The input:
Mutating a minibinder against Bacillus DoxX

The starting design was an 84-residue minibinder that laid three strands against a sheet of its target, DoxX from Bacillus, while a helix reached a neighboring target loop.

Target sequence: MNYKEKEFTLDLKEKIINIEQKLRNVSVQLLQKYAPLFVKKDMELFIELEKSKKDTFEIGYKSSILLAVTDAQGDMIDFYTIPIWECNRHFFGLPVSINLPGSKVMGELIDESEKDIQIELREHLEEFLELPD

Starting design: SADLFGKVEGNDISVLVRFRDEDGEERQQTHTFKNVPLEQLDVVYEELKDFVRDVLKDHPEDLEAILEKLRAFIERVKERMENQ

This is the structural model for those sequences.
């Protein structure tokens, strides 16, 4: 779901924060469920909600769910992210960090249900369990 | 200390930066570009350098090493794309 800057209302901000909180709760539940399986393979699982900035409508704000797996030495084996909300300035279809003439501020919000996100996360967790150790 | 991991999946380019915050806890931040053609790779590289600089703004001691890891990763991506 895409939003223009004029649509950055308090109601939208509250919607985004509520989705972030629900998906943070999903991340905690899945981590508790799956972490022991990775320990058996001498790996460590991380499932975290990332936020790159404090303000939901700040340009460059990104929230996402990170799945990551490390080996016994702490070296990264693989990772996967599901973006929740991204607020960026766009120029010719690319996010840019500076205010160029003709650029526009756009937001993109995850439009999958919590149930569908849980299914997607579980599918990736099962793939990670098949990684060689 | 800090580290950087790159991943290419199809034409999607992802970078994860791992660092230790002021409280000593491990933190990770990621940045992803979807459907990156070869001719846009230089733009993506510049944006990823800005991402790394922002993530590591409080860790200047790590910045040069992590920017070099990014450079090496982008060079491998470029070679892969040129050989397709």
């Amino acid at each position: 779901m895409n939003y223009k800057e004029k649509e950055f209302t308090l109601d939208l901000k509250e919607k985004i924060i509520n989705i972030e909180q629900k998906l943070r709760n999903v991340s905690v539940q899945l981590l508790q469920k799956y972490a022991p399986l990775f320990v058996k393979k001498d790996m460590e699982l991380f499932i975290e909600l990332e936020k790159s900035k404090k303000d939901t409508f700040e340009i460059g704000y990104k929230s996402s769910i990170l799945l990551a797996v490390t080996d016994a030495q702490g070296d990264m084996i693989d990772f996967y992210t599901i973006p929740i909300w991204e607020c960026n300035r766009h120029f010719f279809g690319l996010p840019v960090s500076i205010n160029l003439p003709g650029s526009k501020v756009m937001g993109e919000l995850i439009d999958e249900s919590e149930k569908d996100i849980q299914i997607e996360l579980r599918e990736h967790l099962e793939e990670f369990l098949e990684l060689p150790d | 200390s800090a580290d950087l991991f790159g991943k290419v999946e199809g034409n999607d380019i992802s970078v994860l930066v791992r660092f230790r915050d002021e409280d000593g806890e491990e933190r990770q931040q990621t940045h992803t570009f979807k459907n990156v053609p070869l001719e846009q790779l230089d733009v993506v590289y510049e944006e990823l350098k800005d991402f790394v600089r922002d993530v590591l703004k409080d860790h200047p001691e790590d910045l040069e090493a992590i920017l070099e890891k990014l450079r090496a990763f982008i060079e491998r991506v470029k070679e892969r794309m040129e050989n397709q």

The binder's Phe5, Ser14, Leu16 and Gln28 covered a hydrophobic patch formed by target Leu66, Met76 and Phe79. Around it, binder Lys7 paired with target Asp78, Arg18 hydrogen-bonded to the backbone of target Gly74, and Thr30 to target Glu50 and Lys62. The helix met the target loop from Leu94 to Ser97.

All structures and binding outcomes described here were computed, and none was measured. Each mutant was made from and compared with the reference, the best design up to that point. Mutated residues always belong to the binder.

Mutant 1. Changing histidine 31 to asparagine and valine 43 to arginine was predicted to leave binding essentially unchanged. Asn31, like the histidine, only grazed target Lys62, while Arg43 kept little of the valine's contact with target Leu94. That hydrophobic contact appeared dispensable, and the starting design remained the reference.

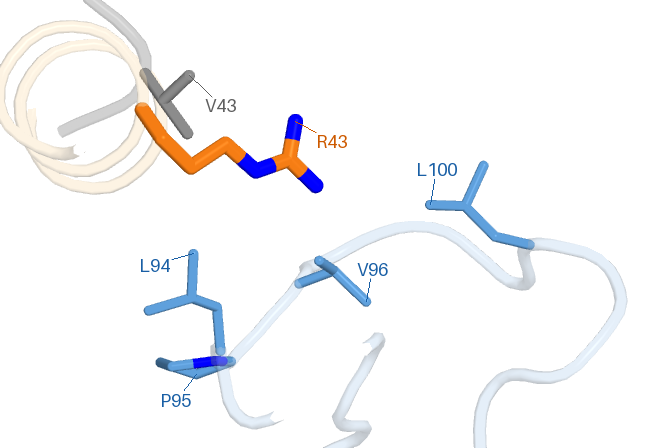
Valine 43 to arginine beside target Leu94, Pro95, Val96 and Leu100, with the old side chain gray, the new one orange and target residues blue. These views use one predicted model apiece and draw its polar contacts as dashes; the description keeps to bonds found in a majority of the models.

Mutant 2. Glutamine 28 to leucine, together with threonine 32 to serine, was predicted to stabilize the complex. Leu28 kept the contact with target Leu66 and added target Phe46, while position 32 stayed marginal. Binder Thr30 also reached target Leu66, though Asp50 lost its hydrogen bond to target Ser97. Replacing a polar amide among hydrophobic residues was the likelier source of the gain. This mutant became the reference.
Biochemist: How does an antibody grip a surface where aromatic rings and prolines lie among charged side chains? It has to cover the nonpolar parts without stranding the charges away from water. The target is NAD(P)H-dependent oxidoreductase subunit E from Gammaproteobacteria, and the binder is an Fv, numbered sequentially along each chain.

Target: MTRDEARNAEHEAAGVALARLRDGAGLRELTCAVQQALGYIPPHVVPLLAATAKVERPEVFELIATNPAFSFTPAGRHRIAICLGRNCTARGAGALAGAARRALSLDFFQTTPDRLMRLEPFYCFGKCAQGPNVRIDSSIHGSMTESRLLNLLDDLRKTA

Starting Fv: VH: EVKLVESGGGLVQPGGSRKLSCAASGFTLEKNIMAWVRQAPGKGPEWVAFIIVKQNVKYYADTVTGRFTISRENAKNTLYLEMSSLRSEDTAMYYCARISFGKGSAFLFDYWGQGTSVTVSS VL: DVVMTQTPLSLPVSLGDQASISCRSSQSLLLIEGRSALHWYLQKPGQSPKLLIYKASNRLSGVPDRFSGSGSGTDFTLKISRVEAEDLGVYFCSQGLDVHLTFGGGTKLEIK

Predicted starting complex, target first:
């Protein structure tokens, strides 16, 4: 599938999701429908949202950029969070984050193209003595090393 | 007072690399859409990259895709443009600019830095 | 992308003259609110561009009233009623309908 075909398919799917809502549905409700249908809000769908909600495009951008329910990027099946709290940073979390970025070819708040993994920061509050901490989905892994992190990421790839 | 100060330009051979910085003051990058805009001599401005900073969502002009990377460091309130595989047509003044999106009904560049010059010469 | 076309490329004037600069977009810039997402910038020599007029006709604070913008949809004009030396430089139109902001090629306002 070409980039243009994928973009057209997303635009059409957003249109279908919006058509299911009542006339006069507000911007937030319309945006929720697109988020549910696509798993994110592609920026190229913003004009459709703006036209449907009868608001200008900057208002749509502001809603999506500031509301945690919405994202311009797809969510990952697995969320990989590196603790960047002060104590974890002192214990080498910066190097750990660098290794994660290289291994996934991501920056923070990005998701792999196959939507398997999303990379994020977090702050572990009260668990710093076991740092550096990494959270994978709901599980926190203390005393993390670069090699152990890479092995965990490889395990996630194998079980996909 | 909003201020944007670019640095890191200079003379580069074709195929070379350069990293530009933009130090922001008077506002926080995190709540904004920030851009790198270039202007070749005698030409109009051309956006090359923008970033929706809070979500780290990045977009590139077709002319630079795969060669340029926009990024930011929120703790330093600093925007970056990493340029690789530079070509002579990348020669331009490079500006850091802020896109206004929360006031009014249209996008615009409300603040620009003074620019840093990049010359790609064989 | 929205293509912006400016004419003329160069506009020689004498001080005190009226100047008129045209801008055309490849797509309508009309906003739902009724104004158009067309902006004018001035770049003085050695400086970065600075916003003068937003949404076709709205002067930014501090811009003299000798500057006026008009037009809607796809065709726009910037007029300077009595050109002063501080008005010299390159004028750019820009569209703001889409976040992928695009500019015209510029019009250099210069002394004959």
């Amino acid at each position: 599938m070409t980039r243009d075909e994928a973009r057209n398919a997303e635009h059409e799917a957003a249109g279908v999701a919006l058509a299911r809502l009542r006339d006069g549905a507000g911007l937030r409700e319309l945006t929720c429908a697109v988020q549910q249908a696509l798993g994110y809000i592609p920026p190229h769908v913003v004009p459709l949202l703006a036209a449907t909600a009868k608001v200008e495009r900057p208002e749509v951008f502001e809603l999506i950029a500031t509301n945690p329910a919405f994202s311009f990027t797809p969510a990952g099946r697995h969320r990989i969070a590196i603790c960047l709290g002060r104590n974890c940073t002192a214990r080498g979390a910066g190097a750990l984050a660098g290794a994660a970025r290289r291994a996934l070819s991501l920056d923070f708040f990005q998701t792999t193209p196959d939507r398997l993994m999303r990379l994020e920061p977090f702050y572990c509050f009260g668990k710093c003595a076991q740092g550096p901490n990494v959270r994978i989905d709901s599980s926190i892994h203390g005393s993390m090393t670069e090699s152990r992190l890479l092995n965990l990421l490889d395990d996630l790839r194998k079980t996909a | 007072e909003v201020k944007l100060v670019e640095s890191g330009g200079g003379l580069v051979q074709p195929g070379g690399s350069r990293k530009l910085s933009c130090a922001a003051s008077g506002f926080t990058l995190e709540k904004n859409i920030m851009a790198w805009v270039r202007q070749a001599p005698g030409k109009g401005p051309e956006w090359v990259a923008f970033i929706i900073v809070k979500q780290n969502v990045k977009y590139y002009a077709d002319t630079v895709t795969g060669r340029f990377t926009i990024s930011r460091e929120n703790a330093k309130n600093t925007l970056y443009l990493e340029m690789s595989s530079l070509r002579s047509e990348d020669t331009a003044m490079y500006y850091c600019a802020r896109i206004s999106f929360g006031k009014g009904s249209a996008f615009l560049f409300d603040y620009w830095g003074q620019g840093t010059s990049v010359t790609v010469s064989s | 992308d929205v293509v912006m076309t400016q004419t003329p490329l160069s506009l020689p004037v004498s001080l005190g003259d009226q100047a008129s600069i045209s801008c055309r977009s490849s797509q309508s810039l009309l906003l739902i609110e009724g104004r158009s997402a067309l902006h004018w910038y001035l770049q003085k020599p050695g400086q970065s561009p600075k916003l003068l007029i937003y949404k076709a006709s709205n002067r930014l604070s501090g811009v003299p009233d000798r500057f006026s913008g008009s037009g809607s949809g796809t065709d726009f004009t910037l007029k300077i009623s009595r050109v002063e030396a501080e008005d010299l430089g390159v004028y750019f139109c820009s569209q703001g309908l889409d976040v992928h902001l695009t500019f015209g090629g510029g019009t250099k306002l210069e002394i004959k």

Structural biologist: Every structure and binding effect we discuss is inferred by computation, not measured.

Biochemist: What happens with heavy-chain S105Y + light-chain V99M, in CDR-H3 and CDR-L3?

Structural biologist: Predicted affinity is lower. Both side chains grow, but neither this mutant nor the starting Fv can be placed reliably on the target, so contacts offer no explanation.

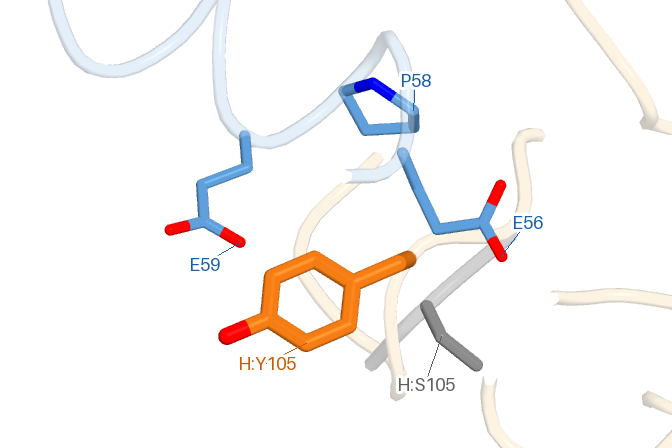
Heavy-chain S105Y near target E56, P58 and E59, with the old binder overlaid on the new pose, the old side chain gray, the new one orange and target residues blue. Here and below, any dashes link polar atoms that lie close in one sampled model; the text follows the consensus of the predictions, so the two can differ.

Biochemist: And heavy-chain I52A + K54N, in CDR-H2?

Exercise objective:
State how many lines in the records contain the string "Biochemist". Give the number with no words around it.

Solution to this problem:
3